For kit builds especially, ask who did the assembly, when, and with what parts. Sellers who can answer those questions clearly are already a step ahead.
Shooting and care notes buyers appreciate
Start with the gas regulator turned up toward more gas, then walk it down to the lowest setting that reliably cycles your chosen ammunition. That is the FAL way. It is supposed to be tuned. The adjustable system lets you account for fouling and different loads, and it can make the rifle run cleaner and softer once you find the sweet spot.

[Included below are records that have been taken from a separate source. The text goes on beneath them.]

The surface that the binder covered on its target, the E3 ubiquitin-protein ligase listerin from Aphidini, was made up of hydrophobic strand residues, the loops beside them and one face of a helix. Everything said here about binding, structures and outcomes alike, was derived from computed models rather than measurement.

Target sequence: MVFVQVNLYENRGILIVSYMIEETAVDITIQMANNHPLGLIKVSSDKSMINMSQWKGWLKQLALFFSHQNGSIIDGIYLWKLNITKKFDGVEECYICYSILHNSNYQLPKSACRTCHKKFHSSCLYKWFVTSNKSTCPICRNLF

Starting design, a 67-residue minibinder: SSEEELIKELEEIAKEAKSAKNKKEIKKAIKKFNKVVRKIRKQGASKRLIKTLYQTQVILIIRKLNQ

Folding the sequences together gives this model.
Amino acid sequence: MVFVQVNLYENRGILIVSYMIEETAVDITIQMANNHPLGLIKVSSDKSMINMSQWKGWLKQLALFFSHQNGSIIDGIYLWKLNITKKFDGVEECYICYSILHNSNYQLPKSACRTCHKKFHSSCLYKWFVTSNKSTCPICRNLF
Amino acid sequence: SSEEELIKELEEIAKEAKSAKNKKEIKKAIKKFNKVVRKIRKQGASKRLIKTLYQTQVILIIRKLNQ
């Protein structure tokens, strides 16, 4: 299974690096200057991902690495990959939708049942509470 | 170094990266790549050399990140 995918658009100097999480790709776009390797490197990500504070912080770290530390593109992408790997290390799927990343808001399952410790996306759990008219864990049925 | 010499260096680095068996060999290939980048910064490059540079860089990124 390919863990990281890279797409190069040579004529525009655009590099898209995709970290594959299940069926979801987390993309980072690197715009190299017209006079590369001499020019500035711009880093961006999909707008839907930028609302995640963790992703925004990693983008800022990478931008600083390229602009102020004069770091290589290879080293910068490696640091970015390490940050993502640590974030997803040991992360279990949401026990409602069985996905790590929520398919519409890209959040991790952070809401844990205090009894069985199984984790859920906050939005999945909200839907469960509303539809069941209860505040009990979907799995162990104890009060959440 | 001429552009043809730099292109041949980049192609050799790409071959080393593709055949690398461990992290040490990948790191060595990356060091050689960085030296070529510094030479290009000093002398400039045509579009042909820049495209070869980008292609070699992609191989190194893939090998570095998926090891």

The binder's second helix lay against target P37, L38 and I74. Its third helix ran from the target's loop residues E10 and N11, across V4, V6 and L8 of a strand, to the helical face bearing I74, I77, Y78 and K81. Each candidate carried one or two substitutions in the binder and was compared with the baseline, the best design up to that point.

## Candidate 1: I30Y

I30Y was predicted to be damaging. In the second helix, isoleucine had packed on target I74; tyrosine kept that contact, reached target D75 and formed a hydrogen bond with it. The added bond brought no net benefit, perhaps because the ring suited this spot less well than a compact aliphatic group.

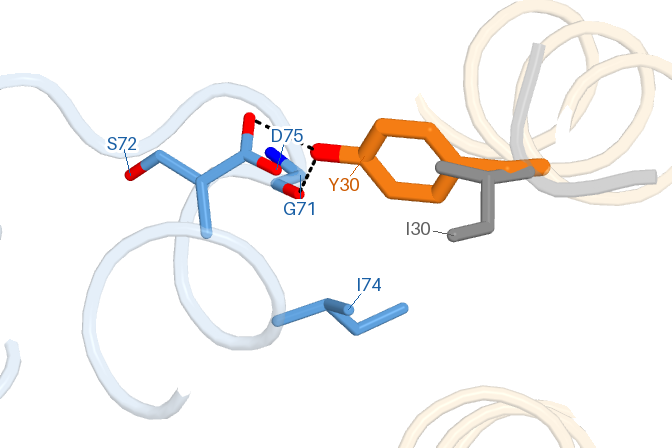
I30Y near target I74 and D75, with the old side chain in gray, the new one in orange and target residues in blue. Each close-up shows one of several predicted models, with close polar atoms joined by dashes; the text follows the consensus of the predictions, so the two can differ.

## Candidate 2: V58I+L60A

Keep an eye on springs. Recoil springs can live in the buttstock on fixed-stock rifles or in the top cover assembly on paras. Old springs smoothly degrade a FAL’s manners without revealing themselves as loudly as a broken extractor might. Fresh springs are cheap insurance.
Feed it decent 7.62 NATO or equivalent .308. Avoid unknown reloads. The FAL platform was built around NATO-spec ammo, and its gas system and timing respond best within that window. If you change ammunition types significantly, revisit the gas setting.

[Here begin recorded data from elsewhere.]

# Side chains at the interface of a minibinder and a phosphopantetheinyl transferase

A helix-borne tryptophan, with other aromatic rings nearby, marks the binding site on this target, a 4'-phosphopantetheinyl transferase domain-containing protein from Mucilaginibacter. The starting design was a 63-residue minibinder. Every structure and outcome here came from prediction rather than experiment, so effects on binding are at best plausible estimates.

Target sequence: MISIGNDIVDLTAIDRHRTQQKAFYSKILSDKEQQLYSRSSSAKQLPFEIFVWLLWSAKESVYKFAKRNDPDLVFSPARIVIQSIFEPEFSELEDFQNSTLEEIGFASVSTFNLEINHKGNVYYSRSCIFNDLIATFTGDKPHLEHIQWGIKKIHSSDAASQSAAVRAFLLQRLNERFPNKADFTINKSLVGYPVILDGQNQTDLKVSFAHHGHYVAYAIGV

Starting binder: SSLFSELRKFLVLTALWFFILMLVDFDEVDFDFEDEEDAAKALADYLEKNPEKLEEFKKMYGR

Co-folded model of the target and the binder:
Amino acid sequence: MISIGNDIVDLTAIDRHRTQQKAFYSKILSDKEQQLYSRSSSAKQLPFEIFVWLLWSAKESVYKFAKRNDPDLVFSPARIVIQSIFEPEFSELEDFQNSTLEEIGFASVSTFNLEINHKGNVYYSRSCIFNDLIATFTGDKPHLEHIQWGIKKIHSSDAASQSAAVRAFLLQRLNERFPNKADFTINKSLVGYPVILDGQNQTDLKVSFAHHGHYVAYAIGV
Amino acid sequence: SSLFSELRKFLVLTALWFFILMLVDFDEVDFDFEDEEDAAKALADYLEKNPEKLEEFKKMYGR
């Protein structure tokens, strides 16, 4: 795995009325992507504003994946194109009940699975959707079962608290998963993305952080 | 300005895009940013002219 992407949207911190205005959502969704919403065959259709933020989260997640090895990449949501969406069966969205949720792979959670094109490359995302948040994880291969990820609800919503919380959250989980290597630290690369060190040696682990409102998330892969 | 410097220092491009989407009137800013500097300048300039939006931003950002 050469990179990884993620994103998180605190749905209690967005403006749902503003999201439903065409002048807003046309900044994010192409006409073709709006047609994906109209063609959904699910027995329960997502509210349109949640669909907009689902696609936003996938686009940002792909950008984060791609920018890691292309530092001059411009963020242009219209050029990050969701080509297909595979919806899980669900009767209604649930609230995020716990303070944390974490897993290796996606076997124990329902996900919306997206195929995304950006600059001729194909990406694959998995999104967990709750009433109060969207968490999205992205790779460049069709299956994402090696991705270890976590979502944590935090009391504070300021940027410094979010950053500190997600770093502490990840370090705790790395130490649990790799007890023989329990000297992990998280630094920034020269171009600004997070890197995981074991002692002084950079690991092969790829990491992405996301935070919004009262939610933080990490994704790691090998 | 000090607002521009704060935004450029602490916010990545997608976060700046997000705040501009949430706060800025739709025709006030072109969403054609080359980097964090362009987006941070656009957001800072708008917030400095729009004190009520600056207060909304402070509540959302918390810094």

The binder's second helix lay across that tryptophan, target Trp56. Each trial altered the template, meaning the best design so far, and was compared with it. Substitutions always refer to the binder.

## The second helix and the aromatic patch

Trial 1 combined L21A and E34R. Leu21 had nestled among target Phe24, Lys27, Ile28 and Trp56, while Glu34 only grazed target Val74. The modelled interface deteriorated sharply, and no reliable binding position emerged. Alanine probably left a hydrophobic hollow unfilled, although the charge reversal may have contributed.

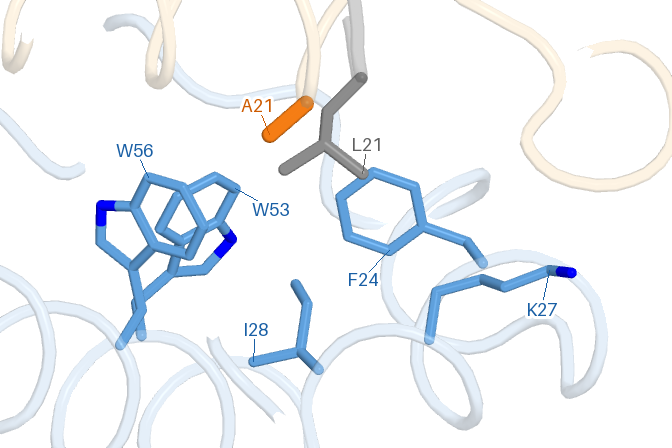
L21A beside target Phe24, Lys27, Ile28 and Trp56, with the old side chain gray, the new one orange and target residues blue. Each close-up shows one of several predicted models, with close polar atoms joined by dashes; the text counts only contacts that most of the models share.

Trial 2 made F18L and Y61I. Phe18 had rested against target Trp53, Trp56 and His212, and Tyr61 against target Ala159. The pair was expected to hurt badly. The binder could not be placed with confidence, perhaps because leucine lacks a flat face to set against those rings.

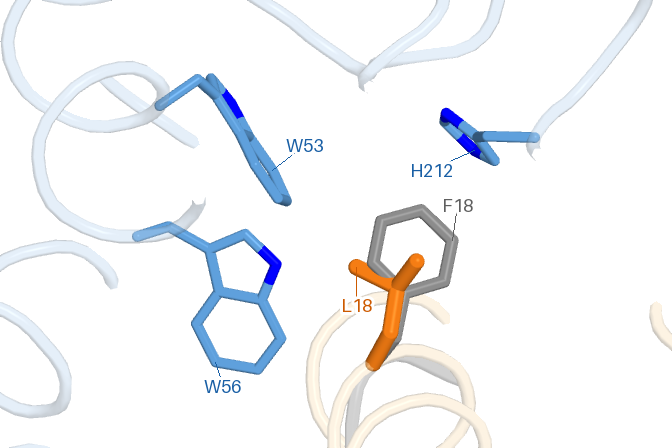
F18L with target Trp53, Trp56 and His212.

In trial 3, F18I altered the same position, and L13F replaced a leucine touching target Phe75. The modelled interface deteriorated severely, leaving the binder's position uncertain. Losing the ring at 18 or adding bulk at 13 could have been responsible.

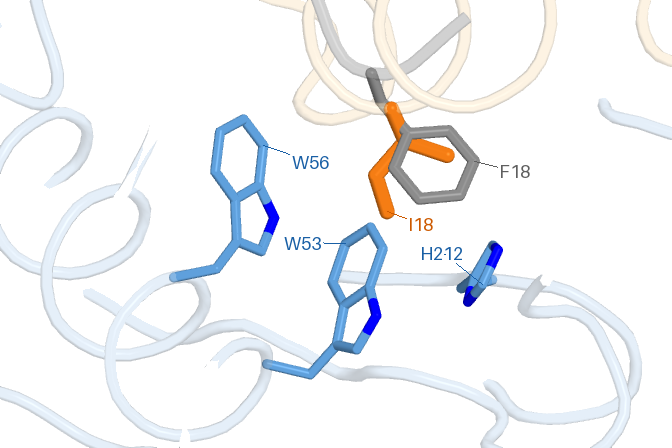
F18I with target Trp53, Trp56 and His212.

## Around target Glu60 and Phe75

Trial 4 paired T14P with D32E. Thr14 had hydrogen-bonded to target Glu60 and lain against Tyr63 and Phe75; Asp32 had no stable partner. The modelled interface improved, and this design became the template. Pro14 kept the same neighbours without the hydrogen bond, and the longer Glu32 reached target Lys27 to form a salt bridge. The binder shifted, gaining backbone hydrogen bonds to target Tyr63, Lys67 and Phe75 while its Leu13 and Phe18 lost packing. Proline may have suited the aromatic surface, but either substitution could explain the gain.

Finally, recheck screws and sights after the first range session with any new-to-you rifle. That habit saves grief across all surplus-pattern rifles, and the FAL is no exception.
Closing thoughts from a collector’s bench
The charm of the FAL is how it wears its history in the small stuff. The lightening cuts that place a receiver in time. The para cut that quietly signals a different spring path. The metric or inch split that, once understood, makes parts choices simple instead of mysterious. If you approach these rifles with those details in mind, you will see past the camouflage paint and rack dings to the build quality and configuration that matter.
For the buyer who just wants a dependable shooter with a classic silhouette, a new-build metric FAL from a reputable maker is a straightforward path. For the collector who enjoys chasing patterns and correct features, the mix of FN, Steyr, IMBEL, and L1A1 variations offers years of satisfying work. And for everyone, the five-minute inspection above will tell you if a rifle in front of you is speaking the same language as the listing. That is often the difference between a rifle you keep and a rifle you resell.
The FAL has always been practical. It still is. Learn the handful of things that define each branch of the family tree, ask honest questions about the build in front of you, and you will come away with the right rifle for your rack.